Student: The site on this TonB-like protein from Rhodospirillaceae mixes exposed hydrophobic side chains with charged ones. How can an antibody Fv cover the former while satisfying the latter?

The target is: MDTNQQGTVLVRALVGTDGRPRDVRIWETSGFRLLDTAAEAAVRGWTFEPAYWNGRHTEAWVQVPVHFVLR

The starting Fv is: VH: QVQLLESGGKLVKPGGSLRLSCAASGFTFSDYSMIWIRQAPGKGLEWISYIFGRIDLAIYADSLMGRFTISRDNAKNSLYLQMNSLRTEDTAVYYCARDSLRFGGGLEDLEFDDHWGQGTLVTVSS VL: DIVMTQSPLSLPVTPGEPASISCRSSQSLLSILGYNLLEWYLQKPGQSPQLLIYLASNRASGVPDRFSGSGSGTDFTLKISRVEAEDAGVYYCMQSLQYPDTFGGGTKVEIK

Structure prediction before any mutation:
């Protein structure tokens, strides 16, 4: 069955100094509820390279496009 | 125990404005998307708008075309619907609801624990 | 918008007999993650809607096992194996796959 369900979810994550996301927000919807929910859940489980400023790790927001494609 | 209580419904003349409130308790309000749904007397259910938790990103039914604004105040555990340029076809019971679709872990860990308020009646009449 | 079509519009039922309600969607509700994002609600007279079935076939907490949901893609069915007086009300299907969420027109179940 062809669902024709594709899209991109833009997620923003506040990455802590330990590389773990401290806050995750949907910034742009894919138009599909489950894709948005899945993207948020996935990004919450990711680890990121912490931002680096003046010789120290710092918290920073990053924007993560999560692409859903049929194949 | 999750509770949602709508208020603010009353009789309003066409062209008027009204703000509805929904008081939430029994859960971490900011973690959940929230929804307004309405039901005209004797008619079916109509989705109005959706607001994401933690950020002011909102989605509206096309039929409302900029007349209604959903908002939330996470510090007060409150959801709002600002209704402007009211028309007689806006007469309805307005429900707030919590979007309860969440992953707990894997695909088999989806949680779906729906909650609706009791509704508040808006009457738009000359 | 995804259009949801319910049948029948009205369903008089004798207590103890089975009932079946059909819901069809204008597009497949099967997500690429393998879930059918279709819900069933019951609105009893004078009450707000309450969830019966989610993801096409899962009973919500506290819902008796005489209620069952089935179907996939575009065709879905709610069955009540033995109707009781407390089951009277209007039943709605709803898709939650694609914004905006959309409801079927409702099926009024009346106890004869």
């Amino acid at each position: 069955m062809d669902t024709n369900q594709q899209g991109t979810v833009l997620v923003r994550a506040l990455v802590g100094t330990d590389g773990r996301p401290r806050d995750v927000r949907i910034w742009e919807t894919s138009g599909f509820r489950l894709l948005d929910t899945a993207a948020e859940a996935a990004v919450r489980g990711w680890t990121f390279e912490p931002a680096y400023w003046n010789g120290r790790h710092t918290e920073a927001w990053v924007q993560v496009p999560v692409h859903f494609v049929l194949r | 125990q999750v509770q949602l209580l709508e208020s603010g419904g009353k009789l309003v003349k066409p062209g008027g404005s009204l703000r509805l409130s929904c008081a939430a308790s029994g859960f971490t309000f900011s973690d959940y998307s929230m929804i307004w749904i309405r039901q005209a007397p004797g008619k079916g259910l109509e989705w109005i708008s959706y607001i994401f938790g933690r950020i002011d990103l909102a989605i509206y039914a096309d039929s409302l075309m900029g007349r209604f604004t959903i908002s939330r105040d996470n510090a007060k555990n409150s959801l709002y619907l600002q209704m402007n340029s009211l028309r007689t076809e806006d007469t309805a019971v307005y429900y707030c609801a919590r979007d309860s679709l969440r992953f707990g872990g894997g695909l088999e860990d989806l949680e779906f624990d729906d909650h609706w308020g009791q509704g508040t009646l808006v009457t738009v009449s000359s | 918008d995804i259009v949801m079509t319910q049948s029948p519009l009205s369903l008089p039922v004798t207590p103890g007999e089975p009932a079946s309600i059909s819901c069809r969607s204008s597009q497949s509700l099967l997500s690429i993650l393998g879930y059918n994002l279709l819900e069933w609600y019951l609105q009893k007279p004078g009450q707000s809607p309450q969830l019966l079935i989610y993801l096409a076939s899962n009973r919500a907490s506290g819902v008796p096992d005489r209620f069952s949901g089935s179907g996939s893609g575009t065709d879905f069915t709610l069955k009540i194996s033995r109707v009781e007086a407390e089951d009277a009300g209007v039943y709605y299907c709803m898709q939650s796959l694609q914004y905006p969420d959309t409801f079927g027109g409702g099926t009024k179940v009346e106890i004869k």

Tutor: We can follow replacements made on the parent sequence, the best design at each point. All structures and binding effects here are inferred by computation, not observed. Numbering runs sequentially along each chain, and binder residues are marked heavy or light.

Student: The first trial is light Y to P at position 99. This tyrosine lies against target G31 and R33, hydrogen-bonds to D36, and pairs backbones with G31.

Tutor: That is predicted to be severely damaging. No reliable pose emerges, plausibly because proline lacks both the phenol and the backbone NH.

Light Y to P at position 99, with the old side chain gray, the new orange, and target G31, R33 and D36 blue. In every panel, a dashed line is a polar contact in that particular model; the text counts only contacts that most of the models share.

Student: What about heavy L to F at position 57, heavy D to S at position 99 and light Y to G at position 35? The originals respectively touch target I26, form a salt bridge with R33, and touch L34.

### [DIRECTIONS]
Using the records above, copy exactly the lines from the one containing "Tutor: We can" through the last, inclusive, and nothing else.

### [RESULT BELOW]
Tutor: We can follow replacements made on the parent sequence, the best design at each point. All structures and binding effects here are inferred by computation, not observed. Numbering runs sequentially along each chain, and binder residues are marked heavy or light.

Student: The first trial is light Y to P at position 99. This tyrosine lies against target G31 and R33, hydrogen-bonds to D36, and pairs backbones with G31.

Tutor: That is predicted to be severely damaging. No reliable pose emerges, plausibly because proline lacks both the phenol and the backbone NH.

Light Y to P at position 99, with the old side chain gray, the new orange, and target G31, R33 and D36 blue. In every panel, a dashed line is a polar contact in that particular model; the text counts only contacts that most of the models share.

Student: What about heavy L to F at position 57, heavy D to S at position 99 and light Y to G at position 35? The originals respectively touch target I26, form a salt bridge with R33, and touch L34.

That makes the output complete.